Instructions for the task: Reproduce, exactly, the lines of the material below from the line containing "User: If we" through the line containing "Advisor: No, the", with both end lines included and nothing else.

——————————

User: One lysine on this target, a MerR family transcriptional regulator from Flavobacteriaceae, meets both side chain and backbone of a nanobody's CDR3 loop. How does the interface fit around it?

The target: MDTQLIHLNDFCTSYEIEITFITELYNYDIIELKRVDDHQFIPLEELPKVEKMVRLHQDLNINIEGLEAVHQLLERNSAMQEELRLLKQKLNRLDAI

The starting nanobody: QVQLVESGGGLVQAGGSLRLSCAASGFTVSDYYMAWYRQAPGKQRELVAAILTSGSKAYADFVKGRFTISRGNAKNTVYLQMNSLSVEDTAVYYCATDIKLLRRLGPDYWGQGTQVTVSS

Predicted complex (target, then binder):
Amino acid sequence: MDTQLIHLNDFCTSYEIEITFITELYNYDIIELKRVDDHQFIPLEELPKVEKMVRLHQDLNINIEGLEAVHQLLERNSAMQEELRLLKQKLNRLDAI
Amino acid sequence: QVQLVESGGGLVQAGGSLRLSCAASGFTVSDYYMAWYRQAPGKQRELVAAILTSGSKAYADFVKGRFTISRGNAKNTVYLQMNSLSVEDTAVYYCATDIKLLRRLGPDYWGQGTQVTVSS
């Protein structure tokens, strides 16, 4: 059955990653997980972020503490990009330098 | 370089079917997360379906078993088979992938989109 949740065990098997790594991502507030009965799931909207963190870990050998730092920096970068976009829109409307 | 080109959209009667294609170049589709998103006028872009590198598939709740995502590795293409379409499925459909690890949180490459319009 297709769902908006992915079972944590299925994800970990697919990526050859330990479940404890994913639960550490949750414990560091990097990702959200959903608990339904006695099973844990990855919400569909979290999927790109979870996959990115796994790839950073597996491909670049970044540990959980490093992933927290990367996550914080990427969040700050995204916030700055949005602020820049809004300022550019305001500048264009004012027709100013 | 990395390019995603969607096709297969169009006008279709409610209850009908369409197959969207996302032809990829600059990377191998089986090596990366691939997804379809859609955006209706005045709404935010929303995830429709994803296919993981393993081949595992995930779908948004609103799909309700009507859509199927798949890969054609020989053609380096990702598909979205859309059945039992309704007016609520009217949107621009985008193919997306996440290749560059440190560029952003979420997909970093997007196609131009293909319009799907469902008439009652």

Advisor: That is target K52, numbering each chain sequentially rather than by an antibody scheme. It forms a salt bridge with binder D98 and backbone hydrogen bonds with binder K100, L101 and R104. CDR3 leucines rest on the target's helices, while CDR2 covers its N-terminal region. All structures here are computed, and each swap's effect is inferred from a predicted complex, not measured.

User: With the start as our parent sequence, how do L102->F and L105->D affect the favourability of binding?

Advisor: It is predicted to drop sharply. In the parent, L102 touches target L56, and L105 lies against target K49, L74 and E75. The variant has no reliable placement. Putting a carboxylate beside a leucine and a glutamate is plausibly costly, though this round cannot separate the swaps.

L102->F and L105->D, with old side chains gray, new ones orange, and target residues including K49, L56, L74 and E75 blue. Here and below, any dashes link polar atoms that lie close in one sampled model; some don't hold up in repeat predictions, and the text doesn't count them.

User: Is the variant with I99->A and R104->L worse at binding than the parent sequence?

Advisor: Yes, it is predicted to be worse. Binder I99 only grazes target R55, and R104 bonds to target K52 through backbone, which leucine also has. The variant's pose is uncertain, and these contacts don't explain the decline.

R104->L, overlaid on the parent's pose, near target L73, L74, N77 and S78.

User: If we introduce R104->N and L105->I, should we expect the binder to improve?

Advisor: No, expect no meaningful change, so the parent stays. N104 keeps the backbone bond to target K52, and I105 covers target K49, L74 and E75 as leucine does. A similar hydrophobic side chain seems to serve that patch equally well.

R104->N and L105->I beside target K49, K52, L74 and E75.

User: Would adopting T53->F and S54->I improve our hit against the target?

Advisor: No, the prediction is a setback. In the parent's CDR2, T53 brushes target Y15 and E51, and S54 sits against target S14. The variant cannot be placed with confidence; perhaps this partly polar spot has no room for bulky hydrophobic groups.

——————————

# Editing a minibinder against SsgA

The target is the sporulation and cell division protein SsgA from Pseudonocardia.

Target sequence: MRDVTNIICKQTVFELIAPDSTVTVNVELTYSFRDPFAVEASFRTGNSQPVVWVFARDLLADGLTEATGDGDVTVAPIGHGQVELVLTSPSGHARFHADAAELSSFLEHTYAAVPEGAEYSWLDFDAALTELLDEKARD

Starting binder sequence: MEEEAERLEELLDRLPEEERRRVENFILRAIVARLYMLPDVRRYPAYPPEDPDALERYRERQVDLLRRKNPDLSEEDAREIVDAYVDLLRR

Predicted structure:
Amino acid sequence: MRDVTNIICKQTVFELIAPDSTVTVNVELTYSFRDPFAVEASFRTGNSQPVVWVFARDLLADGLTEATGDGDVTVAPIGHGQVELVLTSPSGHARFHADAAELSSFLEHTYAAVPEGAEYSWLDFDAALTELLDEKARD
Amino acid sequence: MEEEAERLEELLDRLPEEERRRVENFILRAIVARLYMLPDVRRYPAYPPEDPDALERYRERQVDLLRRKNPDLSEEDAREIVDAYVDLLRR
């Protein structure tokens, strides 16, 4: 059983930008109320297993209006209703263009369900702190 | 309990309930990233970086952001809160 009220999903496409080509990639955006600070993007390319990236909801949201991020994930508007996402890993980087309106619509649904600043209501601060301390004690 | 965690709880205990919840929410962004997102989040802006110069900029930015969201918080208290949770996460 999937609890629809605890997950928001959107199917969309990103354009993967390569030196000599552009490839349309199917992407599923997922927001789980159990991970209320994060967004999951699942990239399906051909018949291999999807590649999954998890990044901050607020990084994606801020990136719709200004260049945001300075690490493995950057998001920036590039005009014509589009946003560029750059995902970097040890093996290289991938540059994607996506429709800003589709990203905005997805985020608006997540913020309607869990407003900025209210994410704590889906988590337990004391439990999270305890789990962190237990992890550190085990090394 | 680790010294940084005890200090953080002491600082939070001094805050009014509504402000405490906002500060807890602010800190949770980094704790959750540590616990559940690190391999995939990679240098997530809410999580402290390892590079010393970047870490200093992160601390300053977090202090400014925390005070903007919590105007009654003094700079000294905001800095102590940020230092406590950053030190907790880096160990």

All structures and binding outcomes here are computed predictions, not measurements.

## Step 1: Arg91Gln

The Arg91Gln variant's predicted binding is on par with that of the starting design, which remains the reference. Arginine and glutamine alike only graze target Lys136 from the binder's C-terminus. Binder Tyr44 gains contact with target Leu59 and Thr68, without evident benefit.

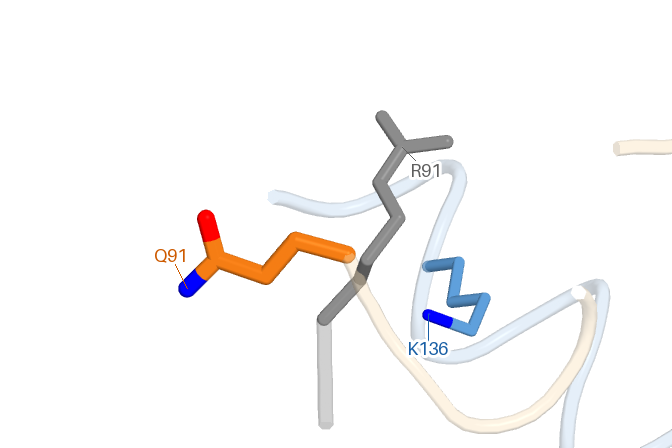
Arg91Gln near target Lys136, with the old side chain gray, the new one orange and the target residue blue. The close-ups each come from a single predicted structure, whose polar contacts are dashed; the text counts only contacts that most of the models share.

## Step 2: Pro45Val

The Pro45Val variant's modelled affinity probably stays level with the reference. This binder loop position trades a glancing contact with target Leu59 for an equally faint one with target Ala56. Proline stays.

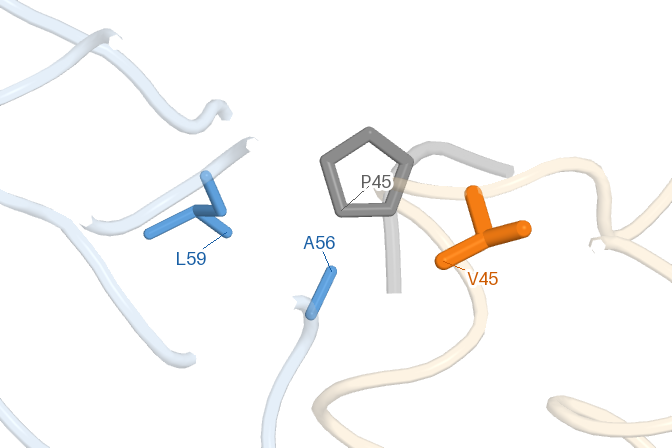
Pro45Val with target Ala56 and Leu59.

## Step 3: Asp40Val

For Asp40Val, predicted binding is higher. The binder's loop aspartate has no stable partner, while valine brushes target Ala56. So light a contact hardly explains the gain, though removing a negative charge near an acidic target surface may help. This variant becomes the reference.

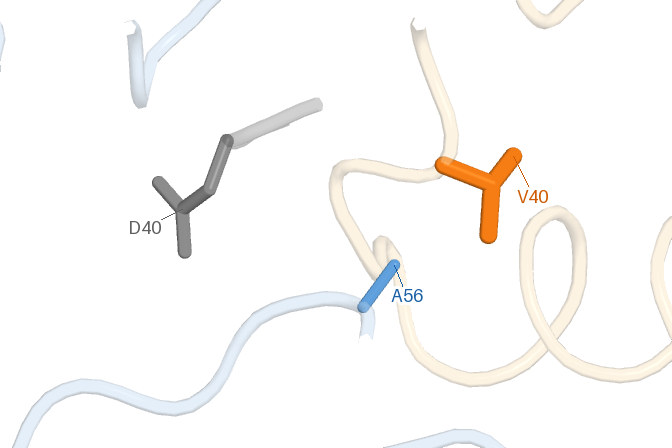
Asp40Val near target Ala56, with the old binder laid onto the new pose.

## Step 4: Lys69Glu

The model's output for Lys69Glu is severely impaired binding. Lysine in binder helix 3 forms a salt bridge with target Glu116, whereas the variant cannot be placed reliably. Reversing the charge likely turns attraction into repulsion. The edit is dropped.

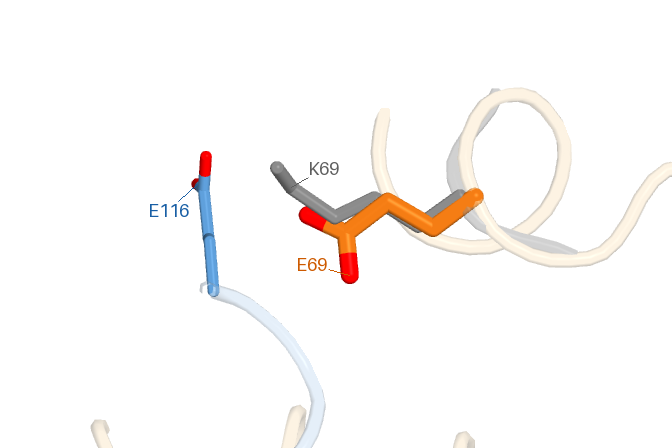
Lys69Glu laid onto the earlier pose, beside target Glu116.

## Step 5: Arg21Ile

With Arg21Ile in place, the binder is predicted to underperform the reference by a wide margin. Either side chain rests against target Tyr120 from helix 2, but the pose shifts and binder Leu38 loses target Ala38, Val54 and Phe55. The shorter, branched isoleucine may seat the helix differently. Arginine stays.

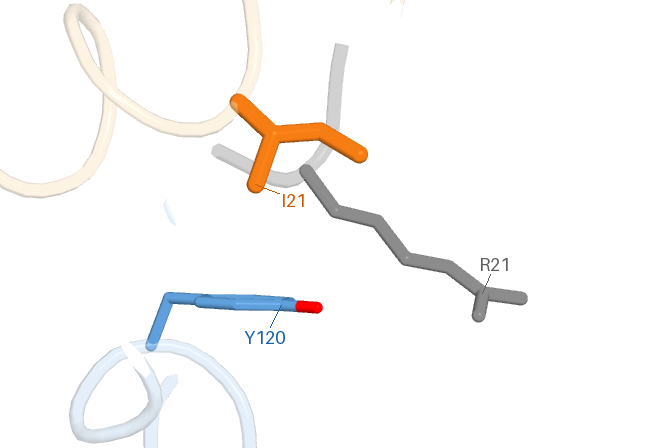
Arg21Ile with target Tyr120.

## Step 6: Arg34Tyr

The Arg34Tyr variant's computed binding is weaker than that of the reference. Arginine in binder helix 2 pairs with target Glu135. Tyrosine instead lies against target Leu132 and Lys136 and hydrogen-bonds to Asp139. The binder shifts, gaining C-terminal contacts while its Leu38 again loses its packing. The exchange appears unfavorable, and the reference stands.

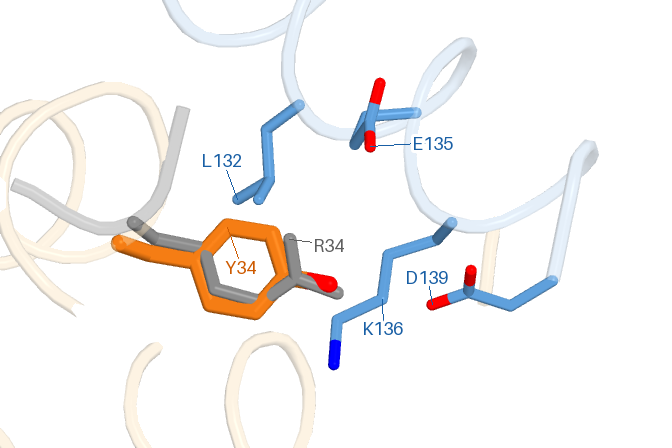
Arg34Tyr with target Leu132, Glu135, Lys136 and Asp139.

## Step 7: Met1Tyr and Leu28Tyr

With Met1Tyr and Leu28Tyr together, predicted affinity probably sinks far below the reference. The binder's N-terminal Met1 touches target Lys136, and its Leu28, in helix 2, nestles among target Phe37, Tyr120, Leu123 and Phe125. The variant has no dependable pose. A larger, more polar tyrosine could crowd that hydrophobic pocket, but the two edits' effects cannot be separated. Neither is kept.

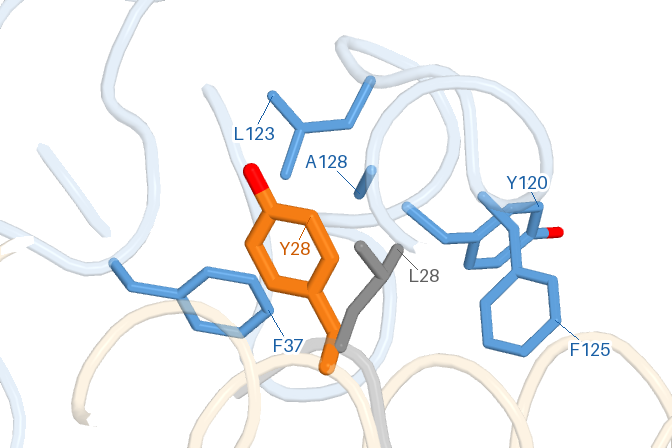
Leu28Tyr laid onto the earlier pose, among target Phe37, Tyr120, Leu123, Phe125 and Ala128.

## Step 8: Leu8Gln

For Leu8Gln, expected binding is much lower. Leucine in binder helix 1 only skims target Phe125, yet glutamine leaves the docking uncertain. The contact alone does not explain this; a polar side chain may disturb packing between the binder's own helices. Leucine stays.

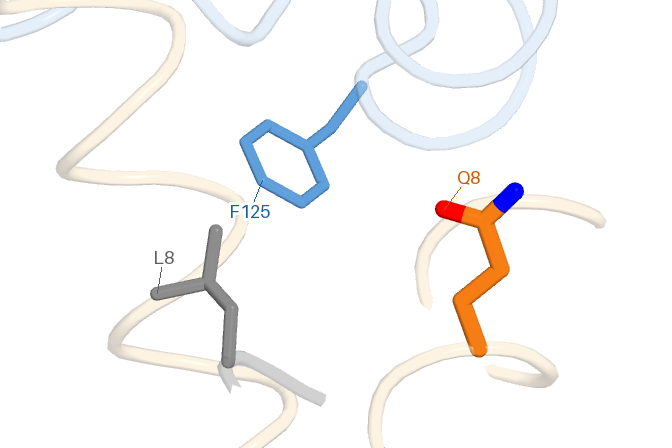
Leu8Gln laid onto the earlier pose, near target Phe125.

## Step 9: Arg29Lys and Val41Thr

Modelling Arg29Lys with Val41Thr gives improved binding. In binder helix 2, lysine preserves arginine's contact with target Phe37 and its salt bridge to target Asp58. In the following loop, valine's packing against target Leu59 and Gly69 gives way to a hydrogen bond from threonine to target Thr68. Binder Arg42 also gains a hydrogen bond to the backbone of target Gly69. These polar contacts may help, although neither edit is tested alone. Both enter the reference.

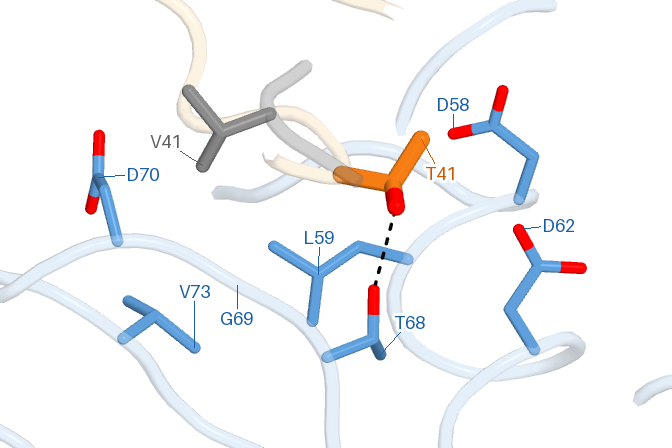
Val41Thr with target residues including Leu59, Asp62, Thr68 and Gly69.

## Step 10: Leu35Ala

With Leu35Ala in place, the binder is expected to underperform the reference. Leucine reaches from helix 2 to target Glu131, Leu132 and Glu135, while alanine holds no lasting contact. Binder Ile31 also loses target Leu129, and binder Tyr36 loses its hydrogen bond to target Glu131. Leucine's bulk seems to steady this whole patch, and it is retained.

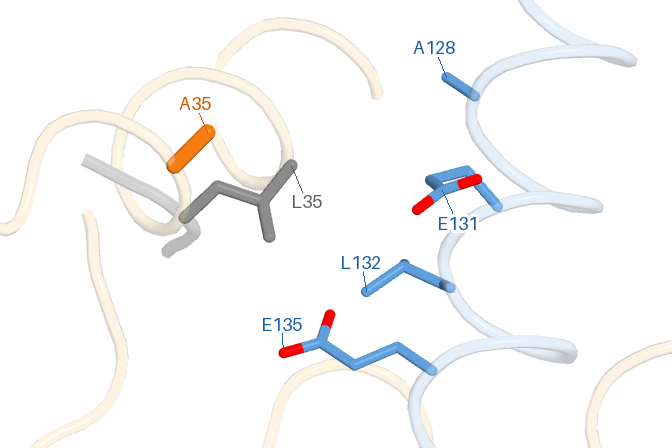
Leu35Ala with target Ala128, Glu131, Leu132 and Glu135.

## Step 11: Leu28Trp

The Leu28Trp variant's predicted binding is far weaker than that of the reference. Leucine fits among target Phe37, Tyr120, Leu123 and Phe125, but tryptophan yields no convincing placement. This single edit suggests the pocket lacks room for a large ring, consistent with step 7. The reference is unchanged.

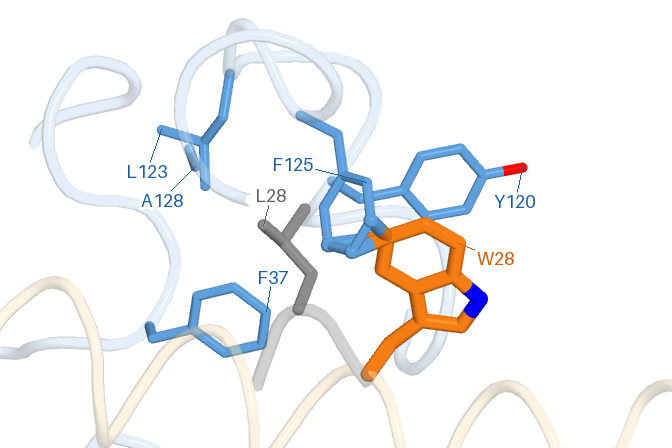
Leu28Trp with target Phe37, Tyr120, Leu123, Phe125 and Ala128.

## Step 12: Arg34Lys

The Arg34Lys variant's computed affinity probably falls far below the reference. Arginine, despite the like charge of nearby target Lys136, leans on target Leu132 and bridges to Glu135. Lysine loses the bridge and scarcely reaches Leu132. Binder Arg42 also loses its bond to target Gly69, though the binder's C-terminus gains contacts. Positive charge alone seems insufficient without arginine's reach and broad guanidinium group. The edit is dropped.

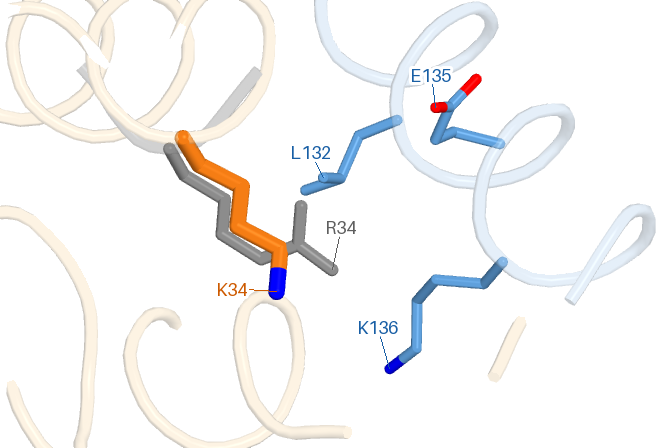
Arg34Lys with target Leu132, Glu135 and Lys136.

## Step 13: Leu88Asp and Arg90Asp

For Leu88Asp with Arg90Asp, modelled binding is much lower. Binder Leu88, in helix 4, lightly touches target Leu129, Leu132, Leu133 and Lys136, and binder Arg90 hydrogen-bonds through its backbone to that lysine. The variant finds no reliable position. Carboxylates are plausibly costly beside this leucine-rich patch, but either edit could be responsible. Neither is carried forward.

——————————

Answer for the task:
User: If we introduce R104->N and L105->I, should we expect the binder to improve?

Advisor: No, expect no meaningful change, so the parent stays. N104 keeps the backbone bond to target K52, and I105 covers target K49, L74 and E75 as leucine does. A similar hydrophobic side chain seems to serve that patch equally well.

R104->N and L105->I beside target K49, K52, L74 and E75.

User: Would adopting T53->F and S54->I improve our hit against the target?

Advisor: No, the prediction is a setback. In the parent's CDR2, T53 brushes target Y15 and E51, and S54 sits against target S14. The variant cannot be placed with confidence; perhaps this partly polar spot has no room for bulky hydrophobic groups.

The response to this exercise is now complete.